Leaving out all pictures, return exactly the lines from the one that contains "Does V109I improve" through the end of the data below.

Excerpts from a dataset
--- START ---
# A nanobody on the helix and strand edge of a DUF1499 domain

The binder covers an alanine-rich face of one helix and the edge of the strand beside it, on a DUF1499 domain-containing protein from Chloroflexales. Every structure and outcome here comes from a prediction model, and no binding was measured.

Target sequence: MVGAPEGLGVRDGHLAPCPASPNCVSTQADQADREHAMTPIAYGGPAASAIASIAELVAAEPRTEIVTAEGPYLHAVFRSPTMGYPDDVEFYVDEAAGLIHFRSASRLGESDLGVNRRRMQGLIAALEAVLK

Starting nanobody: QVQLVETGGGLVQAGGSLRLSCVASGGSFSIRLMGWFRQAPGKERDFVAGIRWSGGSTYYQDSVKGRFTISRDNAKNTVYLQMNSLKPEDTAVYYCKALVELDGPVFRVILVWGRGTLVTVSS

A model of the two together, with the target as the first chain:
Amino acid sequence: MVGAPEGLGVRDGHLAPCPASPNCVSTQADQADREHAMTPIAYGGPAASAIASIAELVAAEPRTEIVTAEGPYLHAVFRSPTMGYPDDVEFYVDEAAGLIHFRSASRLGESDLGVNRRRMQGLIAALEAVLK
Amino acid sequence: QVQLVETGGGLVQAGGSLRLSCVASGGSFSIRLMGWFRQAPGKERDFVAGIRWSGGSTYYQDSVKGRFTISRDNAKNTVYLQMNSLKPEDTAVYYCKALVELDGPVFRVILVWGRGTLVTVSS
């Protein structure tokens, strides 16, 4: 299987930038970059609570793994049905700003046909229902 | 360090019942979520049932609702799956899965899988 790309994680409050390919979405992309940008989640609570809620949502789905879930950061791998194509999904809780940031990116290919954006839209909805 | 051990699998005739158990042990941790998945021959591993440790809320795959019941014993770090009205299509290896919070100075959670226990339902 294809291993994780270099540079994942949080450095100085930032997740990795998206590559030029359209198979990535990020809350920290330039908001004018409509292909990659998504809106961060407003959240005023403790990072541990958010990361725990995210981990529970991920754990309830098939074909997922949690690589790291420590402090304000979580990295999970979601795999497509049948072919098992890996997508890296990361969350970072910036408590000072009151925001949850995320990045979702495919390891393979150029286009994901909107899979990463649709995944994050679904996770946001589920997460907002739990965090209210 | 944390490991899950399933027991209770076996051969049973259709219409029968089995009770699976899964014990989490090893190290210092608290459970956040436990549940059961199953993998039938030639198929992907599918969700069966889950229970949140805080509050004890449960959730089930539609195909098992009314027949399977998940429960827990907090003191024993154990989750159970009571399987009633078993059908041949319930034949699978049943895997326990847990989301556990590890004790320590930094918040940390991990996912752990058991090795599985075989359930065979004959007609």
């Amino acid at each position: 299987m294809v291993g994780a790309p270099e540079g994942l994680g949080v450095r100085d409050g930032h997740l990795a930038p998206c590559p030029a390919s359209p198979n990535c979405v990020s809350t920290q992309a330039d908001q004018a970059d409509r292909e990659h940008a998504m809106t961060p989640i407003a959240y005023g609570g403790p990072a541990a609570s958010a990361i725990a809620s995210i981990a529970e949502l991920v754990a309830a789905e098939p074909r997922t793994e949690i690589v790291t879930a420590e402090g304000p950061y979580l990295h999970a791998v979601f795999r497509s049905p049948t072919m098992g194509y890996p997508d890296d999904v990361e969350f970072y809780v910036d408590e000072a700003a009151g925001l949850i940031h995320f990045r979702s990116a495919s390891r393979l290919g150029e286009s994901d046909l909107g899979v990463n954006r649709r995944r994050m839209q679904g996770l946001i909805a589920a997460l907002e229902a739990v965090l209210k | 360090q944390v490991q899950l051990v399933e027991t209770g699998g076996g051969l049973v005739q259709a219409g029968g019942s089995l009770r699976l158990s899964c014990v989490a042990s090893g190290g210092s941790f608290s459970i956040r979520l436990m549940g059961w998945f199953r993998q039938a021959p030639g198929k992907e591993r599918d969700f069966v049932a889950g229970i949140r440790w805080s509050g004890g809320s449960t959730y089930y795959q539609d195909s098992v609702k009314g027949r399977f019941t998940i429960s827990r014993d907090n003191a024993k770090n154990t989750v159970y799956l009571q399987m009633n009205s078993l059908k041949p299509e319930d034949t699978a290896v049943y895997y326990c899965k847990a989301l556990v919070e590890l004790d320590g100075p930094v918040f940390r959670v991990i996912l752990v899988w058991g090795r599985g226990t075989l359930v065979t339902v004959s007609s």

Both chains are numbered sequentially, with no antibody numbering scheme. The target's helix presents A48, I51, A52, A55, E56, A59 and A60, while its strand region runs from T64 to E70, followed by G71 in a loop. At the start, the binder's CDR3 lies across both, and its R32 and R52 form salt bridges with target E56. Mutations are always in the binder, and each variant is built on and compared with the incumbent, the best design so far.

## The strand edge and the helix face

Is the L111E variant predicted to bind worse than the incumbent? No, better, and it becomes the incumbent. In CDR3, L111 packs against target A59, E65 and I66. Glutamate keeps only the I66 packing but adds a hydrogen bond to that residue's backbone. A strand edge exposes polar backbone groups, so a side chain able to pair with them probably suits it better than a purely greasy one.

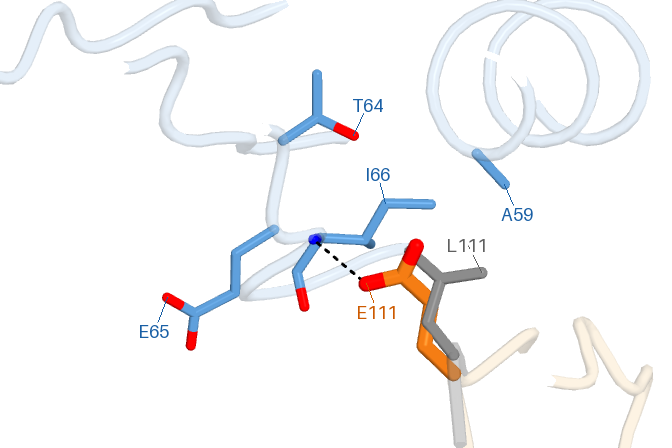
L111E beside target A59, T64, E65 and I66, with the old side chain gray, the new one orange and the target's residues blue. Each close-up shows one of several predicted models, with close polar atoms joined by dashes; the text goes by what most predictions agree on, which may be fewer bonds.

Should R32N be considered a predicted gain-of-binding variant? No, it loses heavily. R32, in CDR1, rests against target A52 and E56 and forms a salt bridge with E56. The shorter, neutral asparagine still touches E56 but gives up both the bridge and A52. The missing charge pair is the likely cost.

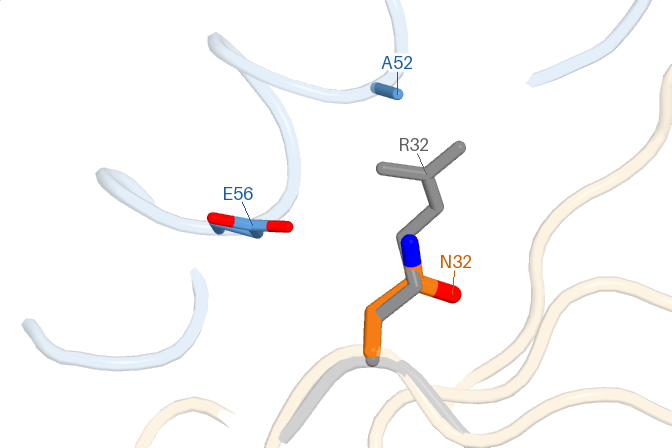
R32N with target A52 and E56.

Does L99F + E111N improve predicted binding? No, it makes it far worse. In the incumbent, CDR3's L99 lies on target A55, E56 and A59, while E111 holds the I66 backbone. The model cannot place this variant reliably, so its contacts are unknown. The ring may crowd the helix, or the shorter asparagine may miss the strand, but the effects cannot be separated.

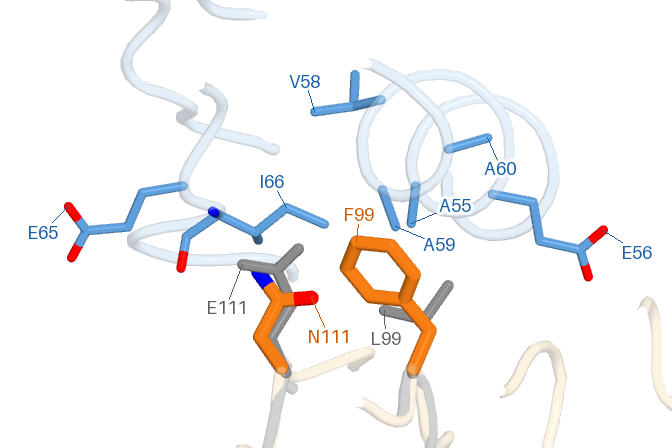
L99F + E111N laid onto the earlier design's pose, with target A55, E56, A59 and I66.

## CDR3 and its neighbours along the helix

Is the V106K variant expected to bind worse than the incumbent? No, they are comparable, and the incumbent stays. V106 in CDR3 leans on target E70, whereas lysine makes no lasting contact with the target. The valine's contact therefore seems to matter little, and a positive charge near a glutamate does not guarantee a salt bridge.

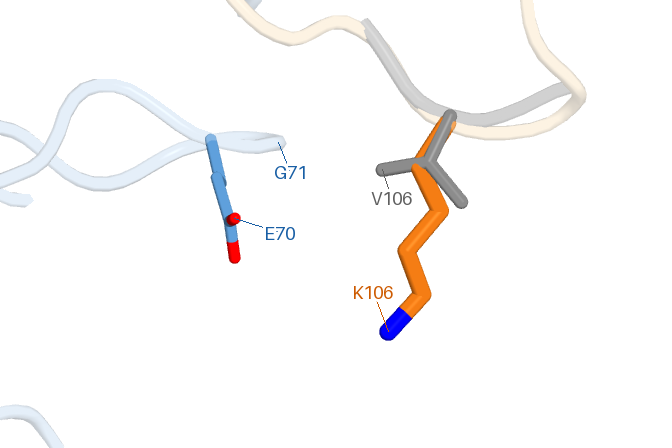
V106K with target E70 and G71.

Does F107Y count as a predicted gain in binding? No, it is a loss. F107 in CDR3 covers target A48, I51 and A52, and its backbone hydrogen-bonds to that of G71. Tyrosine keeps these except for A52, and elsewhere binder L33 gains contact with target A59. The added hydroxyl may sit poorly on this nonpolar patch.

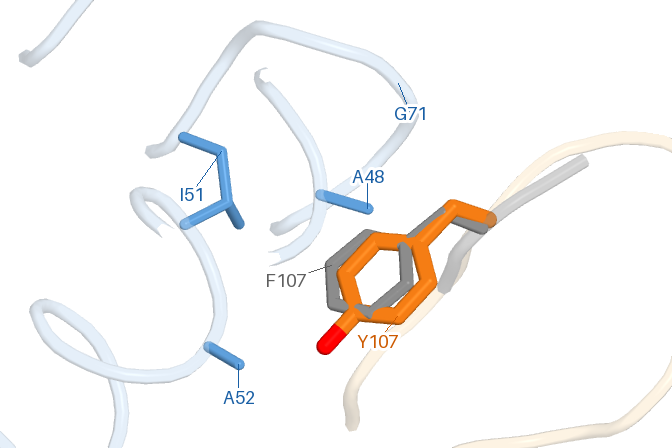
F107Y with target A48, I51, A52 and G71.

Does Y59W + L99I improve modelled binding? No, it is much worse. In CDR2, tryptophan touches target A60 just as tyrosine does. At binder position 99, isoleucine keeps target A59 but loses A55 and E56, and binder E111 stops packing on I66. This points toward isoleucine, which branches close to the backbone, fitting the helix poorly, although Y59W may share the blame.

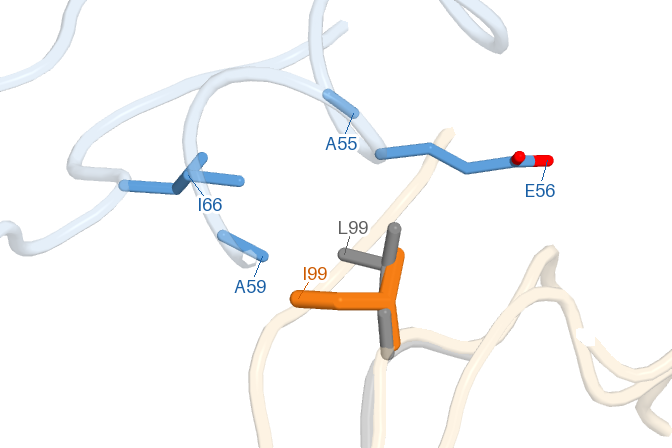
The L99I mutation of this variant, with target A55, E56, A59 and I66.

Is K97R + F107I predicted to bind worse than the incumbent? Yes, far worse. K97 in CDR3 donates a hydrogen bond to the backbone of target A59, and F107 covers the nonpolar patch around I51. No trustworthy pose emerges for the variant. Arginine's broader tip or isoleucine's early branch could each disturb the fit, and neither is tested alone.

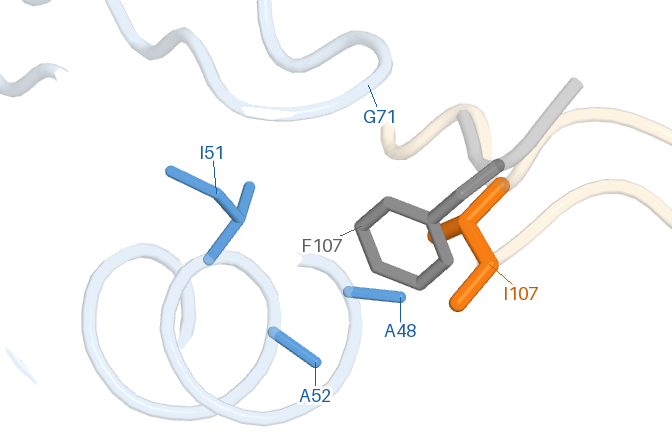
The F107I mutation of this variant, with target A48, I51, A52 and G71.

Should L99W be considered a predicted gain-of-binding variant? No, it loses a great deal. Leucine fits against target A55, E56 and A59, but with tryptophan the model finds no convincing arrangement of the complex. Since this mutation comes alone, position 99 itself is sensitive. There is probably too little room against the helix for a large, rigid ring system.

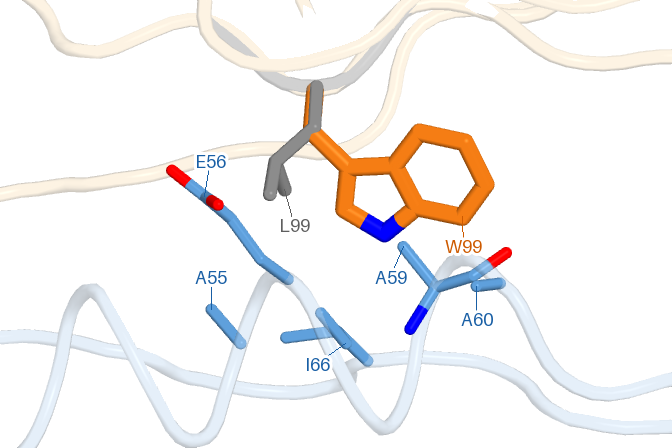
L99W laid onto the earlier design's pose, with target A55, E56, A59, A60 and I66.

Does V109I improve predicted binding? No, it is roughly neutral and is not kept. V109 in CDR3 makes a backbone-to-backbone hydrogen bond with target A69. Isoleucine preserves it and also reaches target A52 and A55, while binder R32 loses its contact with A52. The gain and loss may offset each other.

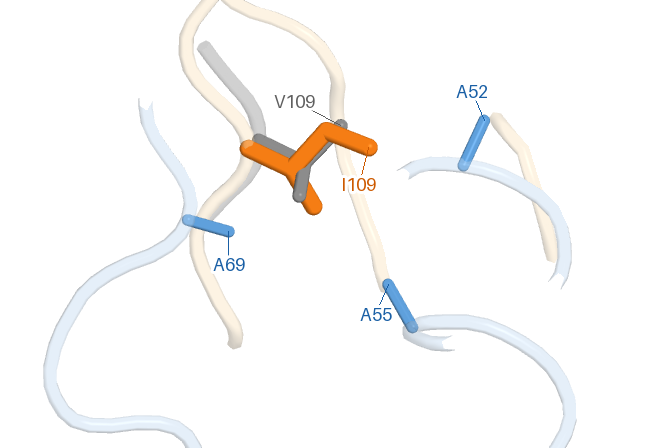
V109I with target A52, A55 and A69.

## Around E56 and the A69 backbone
--- END ---
■ RESULT OF THIS EXERCISE ■
Does V109I improve predicted binding? No, it is roughly neutral and is not kept. V109 in CDR3 makes a backbone-to-backbone hydrogen bond with target A69. Isoleucine preserves it and also reaches target A52 and A55, while binder R32 loses its contact with A52. The gain and loss may offset each other.

V109I with target A52, A55 and A69.

## Around E56 and the A69 backbone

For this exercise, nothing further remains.